AWARE’s Birds & Bees workshop touches on the topic of sexual orientation as part of the content. “Parents learn about and discuss the likely percentages of LGBTQ+ people in society, the difficulties faced by LGBTQ+ youths seeking to come out to their parents, and the mental health impacts of bullying and discrimination faced by LGBTQ+ youth,” says Ms Tan.
“In recent years, MOE has added to its curriculum concepts such as gender equality, sexual exploitation and abuse, and the importance of respect and empathy for the LGBT+ community. However, based on the accounts of students AWARE has spoken to, and others shared on social media of bullying and discrimination against LGBTQ+ students in schools, those values of respect and empathy may not be taught early or effectively enough. After all, children imbibe societal norms about gender identity/expression and sexual orientation from a very young age,” says Ms Tan.
A teacher, who spoke with the promise of anonymity, suggests restructuring sexual education classes to empower students to make their own informed decisions, rather than telling them what not to do. A good sex-ed should ask students these questions: “What should I do when I feel these urges or when I feel a sense of danger? What are the things I personally need to take care of and look out for myself?”
Education and support goes beyond school
Currently, MOE schools are not allowed to refer students to LGBTQ+ organisations. To better support queer students who might be struggling, schools should be allowed to refer them to queer-affirming services such as Oogachaga, Brave Spaces, The T Project, and TransBefrienders.
In a joint survey by independent research agency Blackbox and AWARE, almost all parents agreed they have a role to play in their child’s sex education. This reinforces the need for workshops such as Birds and Bees to better equip them with the tools, know-how and confidence to encourage such conversations.

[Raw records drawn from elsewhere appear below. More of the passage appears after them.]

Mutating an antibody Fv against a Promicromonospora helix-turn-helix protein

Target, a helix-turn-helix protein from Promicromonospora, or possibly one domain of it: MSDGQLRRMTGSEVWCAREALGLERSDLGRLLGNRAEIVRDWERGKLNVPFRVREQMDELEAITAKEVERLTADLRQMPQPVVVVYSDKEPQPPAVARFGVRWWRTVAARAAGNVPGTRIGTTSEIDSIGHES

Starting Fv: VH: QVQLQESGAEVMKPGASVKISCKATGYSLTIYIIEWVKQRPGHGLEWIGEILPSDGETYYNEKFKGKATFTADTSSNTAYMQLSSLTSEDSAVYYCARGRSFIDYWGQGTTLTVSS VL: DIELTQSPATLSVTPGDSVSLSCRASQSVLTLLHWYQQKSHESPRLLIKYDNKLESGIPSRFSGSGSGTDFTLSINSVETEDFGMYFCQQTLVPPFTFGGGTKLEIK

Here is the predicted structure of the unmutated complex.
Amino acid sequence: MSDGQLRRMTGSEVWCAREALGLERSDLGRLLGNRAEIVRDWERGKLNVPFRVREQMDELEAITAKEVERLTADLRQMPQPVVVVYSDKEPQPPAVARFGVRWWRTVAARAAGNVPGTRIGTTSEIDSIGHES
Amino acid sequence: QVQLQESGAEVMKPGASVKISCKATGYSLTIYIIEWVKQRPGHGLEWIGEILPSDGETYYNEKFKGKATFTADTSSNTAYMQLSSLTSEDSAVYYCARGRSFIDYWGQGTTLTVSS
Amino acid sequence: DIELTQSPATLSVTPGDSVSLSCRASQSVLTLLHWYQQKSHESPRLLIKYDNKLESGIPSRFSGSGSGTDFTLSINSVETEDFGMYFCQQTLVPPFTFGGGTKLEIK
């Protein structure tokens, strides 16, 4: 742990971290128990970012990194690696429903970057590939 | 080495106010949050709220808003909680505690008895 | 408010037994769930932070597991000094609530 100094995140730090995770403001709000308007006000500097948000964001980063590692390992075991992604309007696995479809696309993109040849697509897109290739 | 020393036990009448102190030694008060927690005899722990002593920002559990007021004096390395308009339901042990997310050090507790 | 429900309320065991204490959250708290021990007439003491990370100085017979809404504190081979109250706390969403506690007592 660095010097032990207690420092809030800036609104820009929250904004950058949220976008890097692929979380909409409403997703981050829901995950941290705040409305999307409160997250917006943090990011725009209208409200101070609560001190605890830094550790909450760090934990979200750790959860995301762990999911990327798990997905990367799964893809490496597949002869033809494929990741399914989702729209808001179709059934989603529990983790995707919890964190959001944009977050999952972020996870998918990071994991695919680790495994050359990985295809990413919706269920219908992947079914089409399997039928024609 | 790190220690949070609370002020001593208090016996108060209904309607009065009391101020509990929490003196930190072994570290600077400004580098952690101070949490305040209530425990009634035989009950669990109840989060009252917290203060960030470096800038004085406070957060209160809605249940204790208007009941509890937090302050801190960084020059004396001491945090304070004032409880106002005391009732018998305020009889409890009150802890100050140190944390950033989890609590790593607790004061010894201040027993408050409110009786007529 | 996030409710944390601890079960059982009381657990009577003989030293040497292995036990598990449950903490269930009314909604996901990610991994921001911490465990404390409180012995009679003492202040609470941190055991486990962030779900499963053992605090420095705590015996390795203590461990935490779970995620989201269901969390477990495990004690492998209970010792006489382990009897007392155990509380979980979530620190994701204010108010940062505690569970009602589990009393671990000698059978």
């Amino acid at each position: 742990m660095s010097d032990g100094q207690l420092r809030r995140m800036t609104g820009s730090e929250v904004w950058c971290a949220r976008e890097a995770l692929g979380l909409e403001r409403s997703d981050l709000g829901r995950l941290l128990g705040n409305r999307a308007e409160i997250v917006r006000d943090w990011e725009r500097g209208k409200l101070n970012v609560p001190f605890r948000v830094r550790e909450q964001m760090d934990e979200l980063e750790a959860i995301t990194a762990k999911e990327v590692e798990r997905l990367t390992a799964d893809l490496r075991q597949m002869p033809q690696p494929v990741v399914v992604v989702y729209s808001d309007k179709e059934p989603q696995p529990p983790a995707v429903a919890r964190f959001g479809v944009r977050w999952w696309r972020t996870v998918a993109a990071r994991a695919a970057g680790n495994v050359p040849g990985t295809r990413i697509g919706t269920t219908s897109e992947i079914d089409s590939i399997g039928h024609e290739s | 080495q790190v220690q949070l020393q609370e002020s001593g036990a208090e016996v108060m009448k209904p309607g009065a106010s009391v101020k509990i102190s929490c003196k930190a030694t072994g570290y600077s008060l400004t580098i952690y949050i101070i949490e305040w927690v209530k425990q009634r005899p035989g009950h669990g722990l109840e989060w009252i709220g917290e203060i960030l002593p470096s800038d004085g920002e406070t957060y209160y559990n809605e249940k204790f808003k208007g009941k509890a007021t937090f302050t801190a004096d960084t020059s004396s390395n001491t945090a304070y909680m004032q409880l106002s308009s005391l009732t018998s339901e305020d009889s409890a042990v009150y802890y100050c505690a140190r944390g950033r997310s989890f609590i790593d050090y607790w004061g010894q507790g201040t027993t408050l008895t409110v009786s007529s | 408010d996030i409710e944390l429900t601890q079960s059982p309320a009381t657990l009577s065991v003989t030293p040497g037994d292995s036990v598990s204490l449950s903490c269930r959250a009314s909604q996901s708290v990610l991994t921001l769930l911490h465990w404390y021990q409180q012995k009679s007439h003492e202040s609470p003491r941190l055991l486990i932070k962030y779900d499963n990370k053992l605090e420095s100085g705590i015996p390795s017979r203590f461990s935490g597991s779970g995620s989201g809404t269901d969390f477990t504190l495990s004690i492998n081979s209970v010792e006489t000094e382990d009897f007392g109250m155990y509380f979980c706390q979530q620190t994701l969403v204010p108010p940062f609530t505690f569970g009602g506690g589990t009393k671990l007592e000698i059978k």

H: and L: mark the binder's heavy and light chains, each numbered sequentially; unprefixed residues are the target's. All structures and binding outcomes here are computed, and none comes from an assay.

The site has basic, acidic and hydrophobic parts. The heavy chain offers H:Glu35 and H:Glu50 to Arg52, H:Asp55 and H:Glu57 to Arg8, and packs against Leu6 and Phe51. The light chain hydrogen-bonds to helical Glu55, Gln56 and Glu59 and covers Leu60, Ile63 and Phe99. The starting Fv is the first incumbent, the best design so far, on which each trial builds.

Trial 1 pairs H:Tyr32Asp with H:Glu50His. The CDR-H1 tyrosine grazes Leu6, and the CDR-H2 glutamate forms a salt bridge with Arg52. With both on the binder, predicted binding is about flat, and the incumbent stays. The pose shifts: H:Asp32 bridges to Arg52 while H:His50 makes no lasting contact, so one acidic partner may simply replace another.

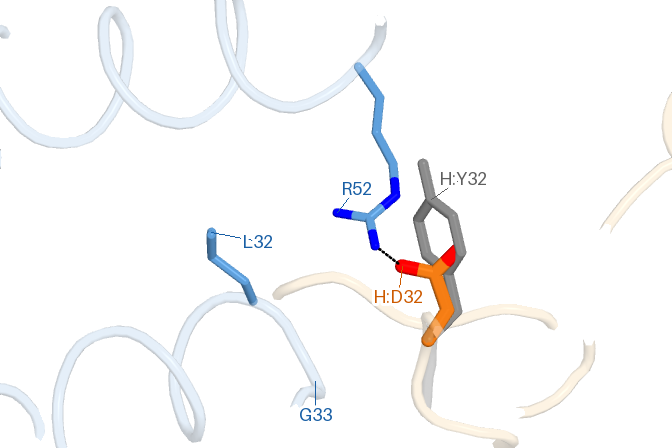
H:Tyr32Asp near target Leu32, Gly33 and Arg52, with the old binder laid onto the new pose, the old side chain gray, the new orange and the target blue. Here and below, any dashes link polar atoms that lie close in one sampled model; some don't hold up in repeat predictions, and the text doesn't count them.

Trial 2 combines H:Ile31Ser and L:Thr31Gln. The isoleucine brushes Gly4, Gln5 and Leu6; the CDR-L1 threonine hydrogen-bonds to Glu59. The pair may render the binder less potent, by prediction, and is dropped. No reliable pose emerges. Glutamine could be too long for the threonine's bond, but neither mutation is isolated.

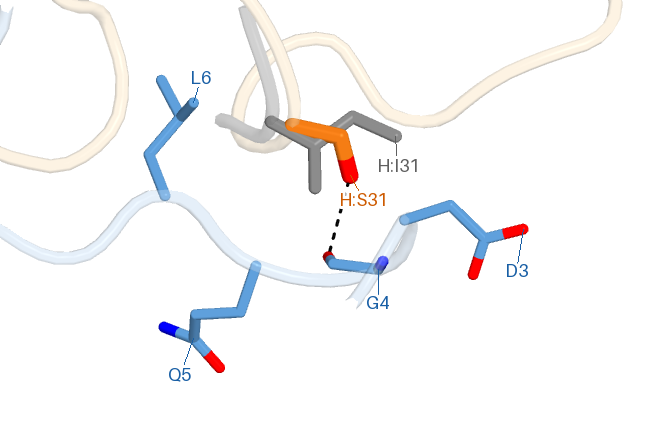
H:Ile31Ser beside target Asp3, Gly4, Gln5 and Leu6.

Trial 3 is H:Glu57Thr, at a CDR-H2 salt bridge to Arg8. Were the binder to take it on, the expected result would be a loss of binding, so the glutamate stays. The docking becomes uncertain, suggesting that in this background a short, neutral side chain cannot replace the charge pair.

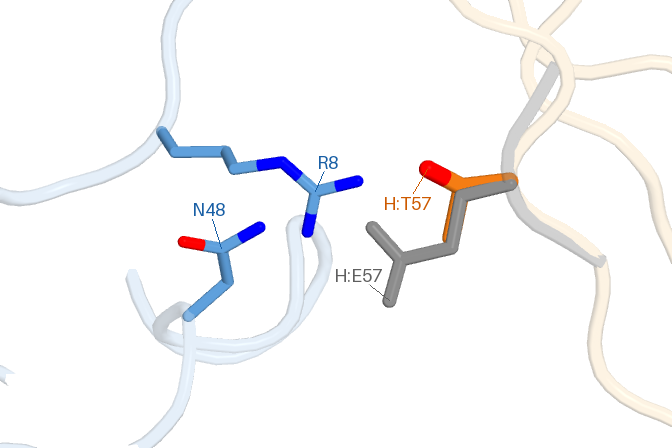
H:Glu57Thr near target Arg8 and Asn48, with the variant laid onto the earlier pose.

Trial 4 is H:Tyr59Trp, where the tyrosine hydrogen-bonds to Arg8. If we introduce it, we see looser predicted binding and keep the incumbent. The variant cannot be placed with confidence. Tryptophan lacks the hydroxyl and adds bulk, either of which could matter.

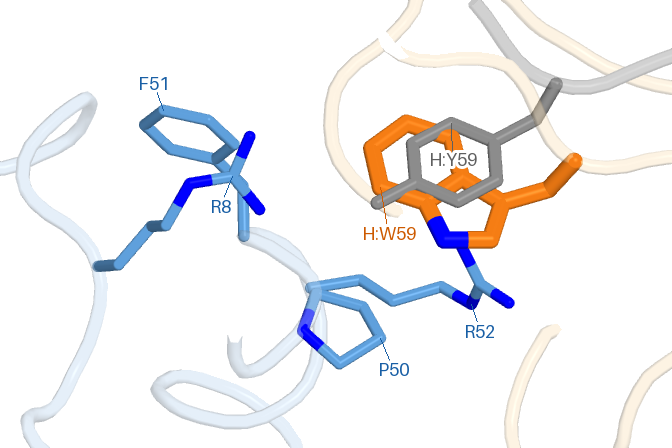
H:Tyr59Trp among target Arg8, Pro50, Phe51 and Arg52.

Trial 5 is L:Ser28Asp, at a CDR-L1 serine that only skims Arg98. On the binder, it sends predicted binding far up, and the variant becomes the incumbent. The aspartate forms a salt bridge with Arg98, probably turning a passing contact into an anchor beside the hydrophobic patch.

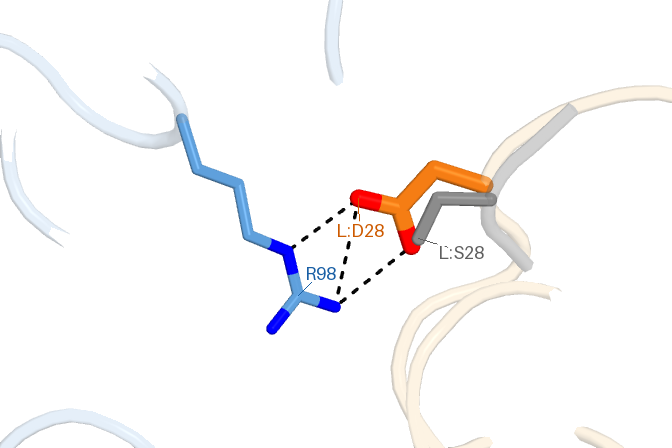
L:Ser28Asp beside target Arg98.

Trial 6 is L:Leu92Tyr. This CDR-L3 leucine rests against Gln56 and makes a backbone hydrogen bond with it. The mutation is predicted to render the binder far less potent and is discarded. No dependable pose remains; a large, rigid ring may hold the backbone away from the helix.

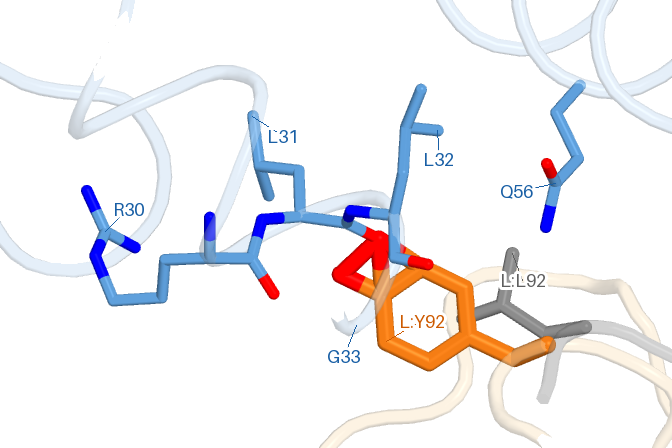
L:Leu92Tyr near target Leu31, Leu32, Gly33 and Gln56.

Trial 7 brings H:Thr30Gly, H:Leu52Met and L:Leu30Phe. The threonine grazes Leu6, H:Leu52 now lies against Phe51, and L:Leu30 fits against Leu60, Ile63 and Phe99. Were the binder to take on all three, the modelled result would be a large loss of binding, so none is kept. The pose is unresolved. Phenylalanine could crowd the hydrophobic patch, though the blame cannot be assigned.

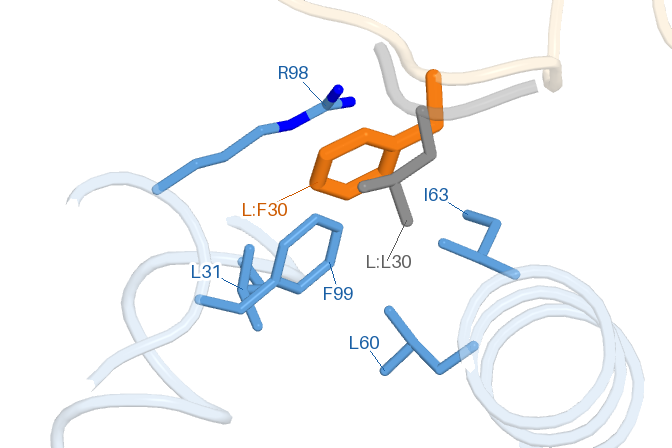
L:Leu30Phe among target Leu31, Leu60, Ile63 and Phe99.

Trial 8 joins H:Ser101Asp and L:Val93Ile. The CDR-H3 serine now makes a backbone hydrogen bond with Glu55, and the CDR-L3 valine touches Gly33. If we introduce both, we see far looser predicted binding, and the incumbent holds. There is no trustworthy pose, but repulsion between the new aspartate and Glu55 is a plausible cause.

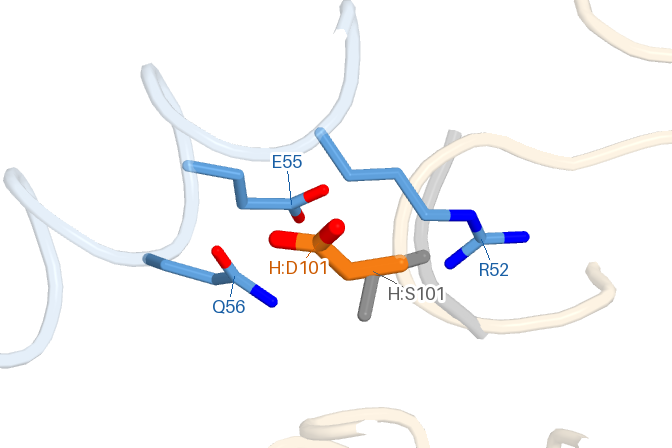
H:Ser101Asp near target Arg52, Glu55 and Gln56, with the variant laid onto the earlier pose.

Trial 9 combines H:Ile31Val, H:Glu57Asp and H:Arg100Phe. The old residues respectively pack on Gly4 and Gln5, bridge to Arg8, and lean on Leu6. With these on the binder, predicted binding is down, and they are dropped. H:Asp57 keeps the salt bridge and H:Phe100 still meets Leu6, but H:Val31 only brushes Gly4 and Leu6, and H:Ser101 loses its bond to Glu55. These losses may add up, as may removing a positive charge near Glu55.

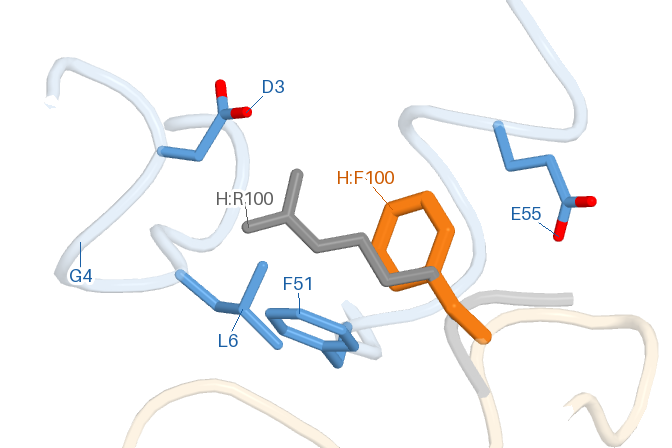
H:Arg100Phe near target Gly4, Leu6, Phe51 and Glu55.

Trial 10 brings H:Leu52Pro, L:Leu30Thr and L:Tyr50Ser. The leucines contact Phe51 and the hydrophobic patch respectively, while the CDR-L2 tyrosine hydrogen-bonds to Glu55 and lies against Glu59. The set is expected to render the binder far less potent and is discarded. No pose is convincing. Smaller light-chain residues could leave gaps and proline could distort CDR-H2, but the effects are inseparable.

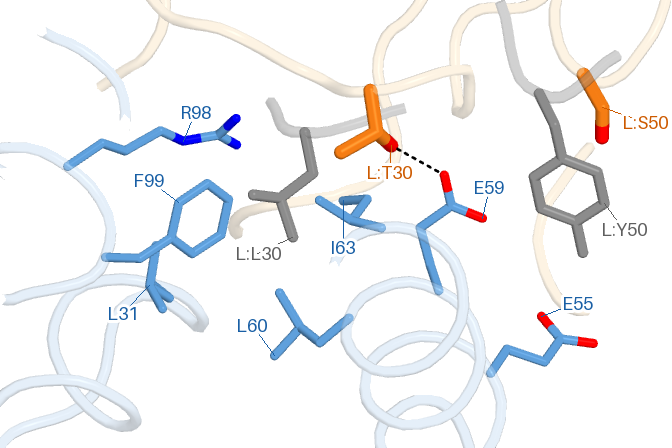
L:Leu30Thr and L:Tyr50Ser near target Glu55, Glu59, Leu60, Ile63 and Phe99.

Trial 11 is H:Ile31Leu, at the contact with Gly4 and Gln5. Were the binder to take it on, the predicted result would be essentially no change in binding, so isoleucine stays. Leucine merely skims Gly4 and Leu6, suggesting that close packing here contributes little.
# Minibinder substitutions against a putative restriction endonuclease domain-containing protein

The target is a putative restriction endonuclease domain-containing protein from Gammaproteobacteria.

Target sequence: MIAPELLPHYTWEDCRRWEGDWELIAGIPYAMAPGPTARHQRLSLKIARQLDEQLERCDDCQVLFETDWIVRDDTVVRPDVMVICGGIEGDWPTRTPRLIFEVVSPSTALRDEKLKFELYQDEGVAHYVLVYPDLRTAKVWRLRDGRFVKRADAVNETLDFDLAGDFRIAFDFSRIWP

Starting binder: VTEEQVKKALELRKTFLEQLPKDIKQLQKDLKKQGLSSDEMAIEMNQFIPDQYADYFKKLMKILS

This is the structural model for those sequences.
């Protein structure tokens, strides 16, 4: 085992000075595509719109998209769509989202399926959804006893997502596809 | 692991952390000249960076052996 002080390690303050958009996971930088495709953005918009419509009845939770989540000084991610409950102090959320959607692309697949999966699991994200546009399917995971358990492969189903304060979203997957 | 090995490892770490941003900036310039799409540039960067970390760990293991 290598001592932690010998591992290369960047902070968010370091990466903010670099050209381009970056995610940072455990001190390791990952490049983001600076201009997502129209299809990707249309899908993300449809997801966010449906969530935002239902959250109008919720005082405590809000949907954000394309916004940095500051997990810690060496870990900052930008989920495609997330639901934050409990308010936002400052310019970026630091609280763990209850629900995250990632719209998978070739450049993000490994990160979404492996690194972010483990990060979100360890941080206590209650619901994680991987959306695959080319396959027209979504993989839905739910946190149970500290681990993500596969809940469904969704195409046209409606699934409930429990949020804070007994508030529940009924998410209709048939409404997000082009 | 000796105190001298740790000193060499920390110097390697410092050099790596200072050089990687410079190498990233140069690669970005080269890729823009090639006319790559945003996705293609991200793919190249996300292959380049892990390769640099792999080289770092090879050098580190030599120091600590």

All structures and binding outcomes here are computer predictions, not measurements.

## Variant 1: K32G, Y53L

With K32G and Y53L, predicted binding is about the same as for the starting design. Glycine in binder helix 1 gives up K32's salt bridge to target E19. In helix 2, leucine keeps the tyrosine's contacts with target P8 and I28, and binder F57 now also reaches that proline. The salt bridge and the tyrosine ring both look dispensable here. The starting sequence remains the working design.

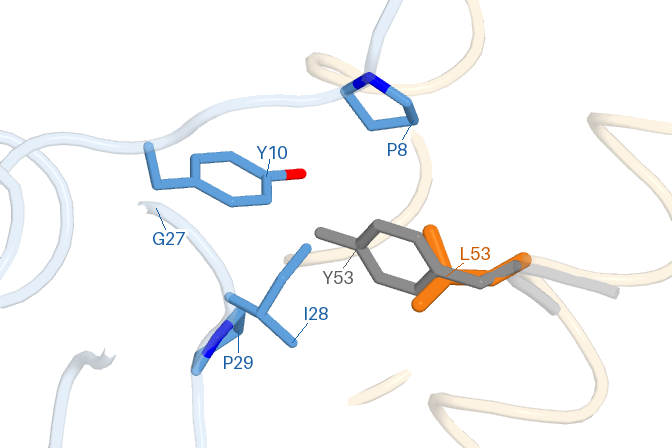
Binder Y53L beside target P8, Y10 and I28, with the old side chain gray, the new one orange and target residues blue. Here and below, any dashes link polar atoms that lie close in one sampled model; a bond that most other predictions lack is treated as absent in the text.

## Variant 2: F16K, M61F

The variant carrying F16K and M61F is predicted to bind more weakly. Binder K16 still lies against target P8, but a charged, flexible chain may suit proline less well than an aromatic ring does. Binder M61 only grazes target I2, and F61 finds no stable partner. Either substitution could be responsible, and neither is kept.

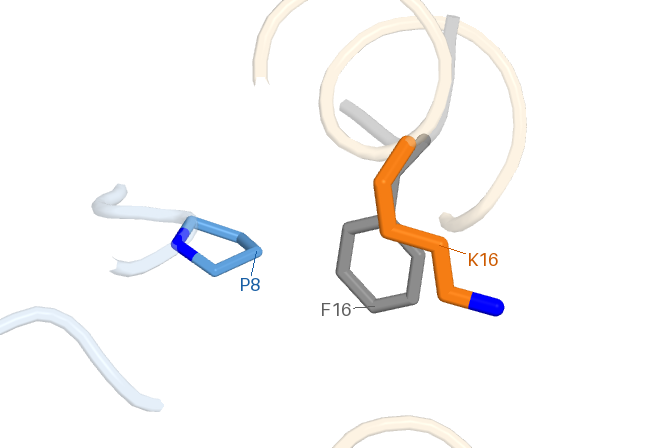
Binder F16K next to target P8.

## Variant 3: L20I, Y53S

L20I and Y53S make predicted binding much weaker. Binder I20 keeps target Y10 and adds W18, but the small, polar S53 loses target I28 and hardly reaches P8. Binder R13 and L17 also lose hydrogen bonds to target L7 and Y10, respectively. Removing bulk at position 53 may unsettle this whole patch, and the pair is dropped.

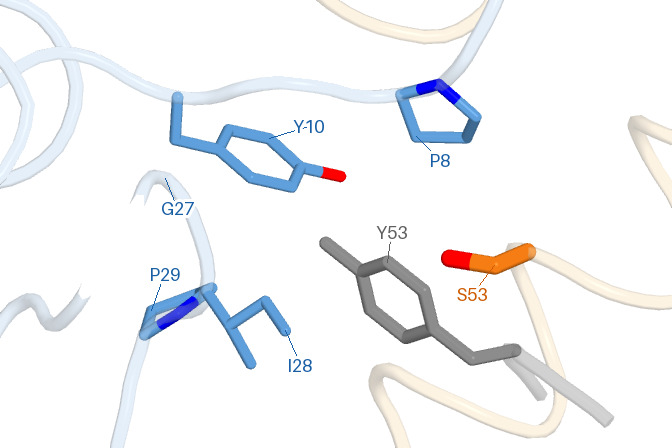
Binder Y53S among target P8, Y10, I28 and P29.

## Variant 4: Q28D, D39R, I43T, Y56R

Parents also need to change their expectations of what teachers do, suggests a teacher. “In some cases, parents know so surely what they want for their children that they haven’t really considered what their children want for themselves. I know they’re coming from a good place but their method [of upbringing] isn’t always the most effective,” they say.
In fact, policymakers, school leaders and staff, and parents should come together to ask, “What is the purpose of education? Why do we offer students counselling and sex-ed? Is it to support students and protect them? Or are we trying to enforce ideas of what we think life should look like.”
This is the second of a two-part series on the LGBTQ+ youth in Singapore and providing them with a safe learning environment they need.